Only the lines from the one holding "F65M with target P2, L3, R4, S5, T18 and E37." through the end of the material are to be repeated, exactly and without pictures.
───
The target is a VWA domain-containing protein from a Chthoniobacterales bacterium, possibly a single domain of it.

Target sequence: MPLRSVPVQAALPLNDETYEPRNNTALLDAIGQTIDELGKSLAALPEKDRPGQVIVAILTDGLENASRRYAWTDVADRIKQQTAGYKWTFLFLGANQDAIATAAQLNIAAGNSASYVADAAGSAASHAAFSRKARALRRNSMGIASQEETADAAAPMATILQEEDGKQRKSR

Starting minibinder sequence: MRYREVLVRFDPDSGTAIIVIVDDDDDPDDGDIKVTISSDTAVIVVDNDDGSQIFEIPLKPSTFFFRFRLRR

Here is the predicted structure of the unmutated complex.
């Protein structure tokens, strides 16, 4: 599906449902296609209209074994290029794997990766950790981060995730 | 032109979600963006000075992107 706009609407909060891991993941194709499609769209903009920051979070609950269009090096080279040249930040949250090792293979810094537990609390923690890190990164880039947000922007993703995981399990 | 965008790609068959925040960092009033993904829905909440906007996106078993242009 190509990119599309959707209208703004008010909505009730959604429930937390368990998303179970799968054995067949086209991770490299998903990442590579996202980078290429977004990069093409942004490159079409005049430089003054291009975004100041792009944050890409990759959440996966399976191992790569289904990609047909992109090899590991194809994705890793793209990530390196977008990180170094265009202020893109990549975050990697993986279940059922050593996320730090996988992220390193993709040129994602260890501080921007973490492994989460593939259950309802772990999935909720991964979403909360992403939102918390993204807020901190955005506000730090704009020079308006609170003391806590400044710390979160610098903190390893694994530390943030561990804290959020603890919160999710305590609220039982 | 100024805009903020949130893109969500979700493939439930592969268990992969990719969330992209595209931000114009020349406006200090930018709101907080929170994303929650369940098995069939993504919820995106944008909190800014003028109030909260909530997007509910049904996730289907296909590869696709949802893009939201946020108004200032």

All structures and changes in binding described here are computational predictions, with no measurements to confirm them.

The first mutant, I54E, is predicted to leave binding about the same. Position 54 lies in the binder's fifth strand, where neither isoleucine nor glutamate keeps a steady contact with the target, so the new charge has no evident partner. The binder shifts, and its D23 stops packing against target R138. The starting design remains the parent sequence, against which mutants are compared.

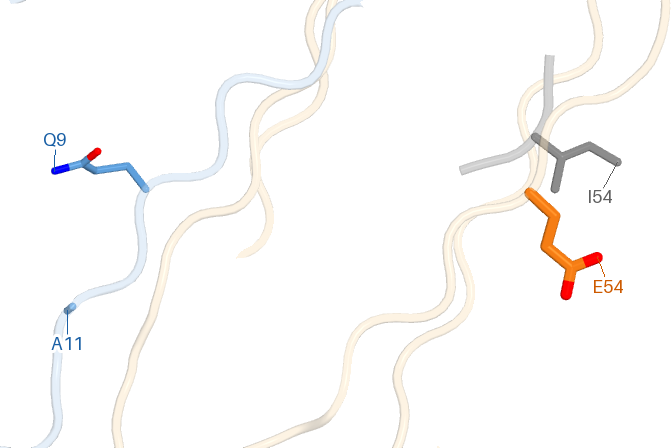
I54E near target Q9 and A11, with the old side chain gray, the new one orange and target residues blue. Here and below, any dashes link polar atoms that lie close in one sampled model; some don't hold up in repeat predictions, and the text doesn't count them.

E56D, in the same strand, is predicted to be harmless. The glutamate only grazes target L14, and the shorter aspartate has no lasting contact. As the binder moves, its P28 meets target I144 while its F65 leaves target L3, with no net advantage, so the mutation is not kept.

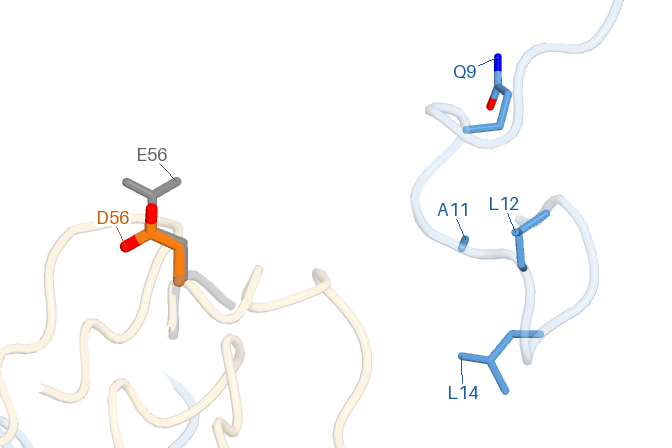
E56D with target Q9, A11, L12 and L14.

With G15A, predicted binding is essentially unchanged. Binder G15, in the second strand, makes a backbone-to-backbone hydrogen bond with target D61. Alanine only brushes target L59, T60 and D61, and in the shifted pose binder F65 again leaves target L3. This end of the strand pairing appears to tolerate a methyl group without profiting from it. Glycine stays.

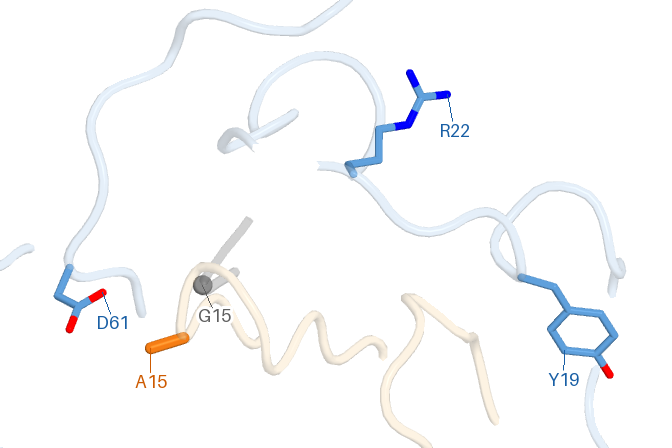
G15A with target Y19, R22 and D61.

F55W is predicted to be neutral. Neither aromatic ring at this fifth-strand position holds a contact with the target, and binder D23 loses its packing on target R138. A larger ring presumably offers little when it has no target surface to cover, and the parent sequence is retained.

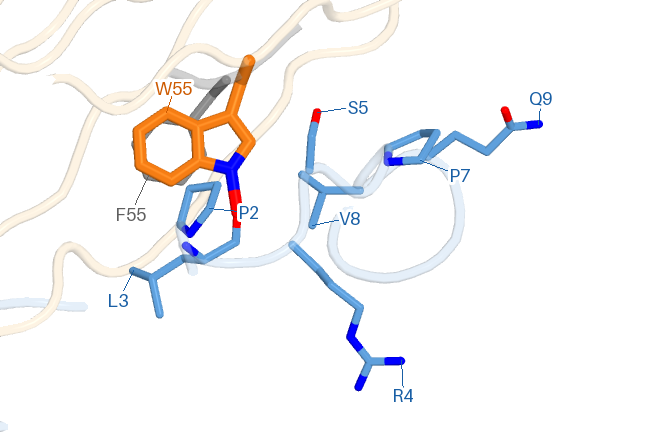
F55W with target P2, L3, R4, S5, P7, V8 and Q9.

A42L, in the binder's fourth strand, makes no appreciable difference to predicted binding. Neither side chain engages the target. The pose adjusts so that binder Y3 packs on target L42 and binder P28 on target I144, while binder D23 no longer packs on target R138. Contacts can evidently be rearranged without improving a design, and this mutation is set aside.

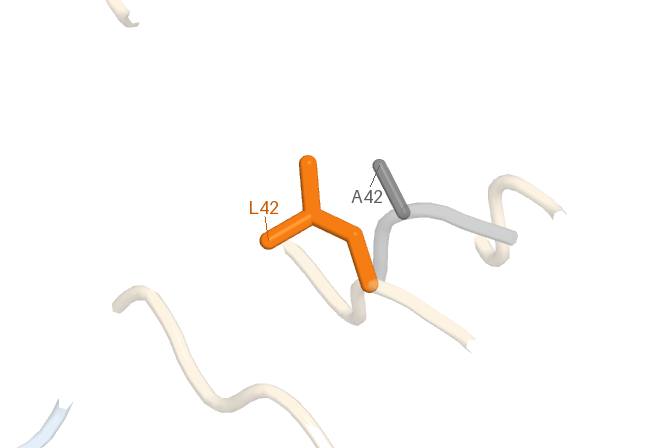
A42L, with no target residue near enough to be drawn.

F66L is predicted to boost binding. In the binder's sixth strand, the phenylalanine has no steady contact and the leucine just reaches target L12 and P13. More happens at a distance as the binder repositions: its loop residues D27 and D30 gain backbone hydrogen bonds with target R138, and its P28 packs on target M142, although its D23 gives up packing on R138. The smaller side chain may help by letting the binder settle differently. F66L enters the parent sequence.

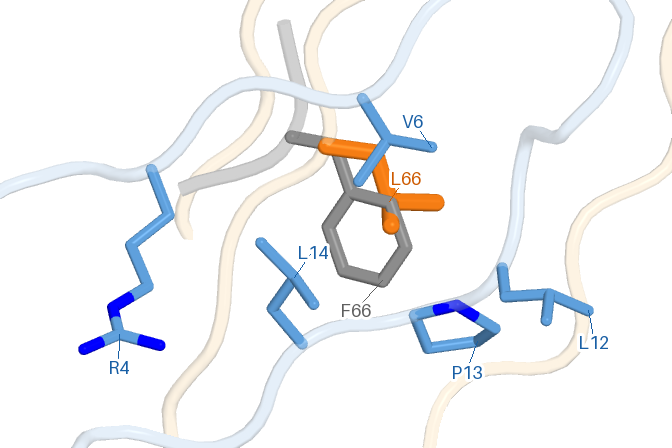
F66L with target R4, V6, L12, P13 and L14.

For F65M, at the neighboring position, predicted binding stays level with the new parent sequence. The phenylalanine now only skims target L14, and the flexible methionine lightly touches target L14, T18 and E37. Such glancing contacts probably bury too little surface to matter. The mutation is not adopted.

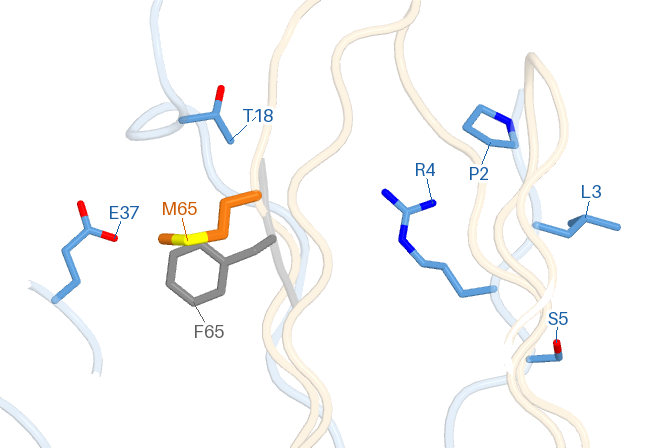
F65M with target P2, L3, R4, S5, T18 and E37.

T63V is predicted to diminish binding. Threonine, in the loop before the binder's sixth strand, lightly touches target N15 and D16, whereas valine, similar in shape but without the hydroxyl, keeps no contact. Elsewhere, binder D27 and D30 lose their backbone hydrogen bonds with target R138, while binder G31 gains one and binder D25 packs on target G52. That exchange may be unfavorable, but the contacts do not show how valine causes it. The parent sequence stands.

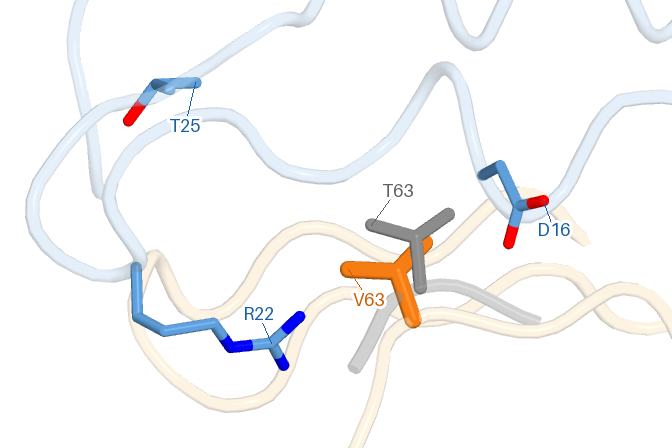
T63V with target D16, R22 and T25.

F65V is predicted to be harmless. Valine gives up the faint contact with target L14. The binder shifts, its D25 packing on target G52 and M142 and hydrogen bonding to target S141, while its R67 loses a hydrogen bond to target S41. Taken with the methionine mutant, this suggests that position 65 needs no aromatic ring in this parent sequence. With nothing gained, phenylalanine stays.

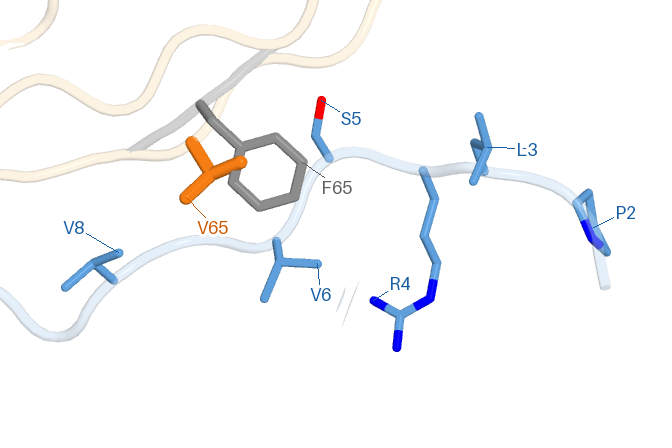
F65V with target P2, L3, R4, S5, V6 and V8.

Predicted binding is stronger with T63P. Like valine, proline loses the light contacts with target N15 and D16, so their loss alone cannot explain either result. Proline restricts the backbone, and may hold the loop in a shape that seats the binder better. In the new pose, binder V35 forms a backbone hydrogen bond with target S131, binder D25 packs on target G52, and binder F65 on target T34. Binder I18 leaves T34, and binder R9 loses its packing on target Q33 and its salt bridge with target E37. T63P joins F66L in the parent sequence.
───
» **Result below**:
F65M with target P2, L3, R4, S5, T18 and E37.

T63V is predicted to diminish binding. Threonine, in the loop before the binder's sixth strand, lightly touches target N15 and D16, whereas valine, similar in shape but without the hydroxyl, keeps no contact. Elsewhere, binder D27 and D30 lose their backbone hydrogen bonds with target R138, while binder G31 gains one and binder D25 packs on target G52. That exchange may be unfavorable, but the contacts do not show how valine causes it. The parent sequence stands.

T63V with target D16, R22 and T25.

F65V is predicted to be harmless. Valine gives up the faint contact with target L14. The binder shifts, its D25 packing on target G52 and M142 and hydrogen bonding to target S141, while its R67 loses a hydrogen bond to target S41. Taken with the methionine mutant, this suggests that position 65 needs no aromatic ring in this parent sequence. With nothing gained, phenylalanine stays.

F65V with target P2, L3, R4, S5, V6 and V8.

Predicted binding is stronger with T63P. Like valine, proline loses the light contacts with target N15 and D16, so their loss alone cannot explain either result. Proline restricts the backbone, and may hold the loop in a shape that seats the binder better. In the new pose, binder V35 forms a backbone hydrogen bond with target S131, binder D25 packs on target G52, and binder F65 on target T34. Binder I18 leaves T34, and binder R9 loses its packing on target Q33 and its salt bridge with target E37. T63P joins F66L in the parent sequence.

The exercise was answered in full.